An unstable monoclinic form, isomorphous with rubidium and ammonium dichromates, has been obtained admixed with the triclinic variety, by concentrating, after filtration from aluminium hydroxide, a mixture of potassium chromate and aluminium sulphate, and allowing the solution to crystallise. It may also be obtained in yellowish brown, doubly refracting monoclinic plates by crystallisation of a mixture of solutions of potassium dichromate and potassium thiocyanate.

The stable form of potassium dichromate has a density of 2.67, while the monoclinic variety has a density of 2.10. The specific heat of the former, according to Regnault, is 0.1894. It melts at 397° C., its heat of fusion being 8.77 Calories per gram-molecule.

Potassium dichromate is soluble in water to the extent indicated in the subjoined table:

Temperature, ° C.0102030405060708090100
Grams K2Cr2O7 per 100 grams solution4.437.8311.6015.4022.6027.031.3037.042.2047.050.50

A saturated aqueous solution boils at 103° C. The aqueous solution exhibits an acid reaction with litmus paper, has a sharp, metallic taste, and is, of course, poisonous. It absorbs nitric oxide with eventual precipitation of chromium dioxide. Unlike the normal salt, potassium dichromate is strongly adsorbed in solution by animal charcoal.

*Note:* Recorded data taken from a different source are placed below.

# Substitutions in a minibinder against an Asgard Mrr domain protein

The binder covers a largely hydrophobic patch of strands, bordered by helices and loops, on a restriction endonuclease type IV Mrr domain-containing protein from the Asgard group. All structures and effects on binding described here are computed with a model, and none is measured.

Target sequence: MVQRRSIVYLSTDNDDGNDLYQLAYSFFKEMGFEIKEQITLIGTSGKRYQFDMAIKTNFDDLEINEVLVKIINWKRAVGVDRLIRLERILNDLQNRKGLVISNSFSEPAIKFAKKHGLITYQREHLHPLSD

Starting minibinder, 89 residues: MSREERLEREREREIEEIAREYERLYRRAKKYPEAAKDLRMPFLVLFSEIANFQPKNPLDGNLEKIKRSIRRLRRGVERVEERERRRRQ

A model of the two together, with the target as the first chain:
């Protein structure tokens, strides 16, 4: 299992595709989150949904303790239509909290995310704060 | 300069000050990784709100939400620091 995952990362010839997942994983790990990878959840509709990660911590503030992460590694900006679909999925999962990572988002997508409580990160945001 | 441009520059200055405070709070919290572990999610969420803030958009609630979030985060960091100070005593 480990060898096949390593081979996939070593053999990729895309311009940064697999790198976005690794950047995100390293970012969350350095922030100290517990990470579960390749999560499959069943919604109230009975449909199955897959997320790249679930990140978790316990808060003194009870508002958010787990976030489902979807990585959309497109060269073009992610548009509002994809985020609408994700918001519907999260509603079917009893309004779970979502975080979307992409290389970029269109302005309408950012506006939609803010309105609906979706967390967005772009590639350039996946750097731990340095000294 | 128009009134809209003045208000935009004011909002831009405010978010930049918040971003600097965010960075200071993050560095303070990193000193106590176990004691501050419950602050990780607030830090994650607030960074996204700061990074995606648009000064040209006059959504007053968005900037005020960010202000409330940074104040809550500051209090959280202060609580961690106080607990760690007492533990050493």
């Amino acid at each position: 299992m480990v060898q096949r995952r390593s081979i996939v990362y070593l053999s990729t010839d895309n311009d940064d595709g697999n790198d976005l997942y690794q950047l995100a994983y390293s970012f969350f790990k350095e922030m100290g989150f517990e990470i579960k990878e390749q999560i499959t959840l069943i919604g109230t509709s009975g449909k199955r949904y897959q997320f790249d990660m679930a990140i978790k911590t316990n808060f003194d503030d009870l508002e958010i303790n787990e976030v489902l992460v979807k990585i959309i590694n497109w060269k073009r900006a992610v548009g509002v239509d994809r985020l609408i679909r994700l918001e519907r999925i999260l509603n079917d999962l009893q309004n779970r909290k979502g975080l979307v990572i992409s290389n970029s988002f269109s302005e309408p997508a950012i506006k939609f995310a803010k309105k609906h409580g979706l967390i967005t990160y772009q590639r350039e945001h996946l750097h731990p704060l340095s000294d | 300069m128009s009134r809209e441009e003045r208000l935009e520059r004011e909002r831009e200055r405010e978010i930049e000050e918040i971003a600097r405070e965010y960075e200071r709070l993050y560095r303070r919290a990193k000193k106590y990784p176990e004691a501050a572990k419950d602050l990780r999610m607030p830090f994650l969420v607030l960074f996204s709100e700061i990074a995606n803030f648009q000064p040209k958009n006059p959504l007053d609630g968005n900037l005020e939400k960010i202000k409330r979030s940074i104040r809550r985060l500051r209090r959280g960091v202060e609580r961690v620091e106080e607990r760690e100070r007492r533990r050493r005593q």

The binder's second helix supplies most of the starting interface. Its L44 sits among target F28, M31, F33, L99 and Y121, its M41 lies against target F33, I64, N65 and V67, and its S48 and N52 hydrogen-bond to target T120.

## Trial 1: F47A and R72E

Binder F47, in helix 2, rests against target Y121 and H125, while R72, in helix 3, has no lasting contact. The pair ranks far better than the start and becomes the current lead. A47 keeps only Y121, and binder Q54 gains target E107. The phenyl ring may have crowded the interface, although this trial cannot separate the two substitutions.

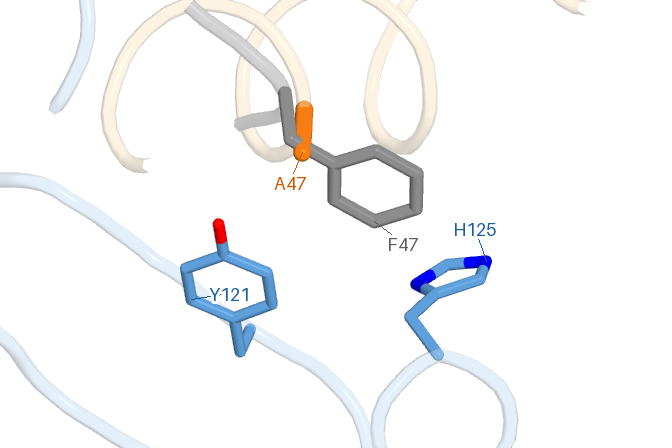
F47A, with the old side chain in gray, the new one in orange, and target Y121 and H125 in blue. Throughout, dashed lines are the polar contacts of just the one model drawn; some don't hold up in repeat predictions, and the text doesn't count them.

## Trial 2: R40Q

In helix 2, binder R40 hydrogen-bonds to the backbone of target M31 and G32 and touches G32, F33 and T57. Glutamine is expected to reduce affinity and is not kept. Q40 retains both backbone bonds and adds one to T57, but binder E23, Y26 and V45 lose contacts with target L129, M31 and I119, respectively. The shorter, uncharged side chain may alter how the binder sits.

A concentrated aqueous solution, when mixed with concentrated sulphuric acid and cooled, yields crystals of chromium trioxide; if strongly heated with sulphuric acid, the products are potassium hydrogen sulphate, chromic sulphate, water, and oxygen. At a white heat potassium dichromate itself decomposes, yielding the normal chromate, chromium sesquioxide, and oxygen. It is readily reduced by the usual agents, e.g. by carbon, sulphur, phosphorus, magnesium, hydrogen sulphide, sulphur dioxide (dithionate being formed as well as sulphate), by solid oxalic acid, and by stannous chloride, also electrolytically.

With concentrated hydrochloric acid, or with phosphorus trichloride, potassium chlorochromate is produced. A compound, K2Cr2O7. HgCl2, has been described. Compounds of dichromates and pyridine have been prepared.

Commercial potassium dichromate is almost chemically pure; it is used in photography, since, in presence of organic substances, it is affected by light.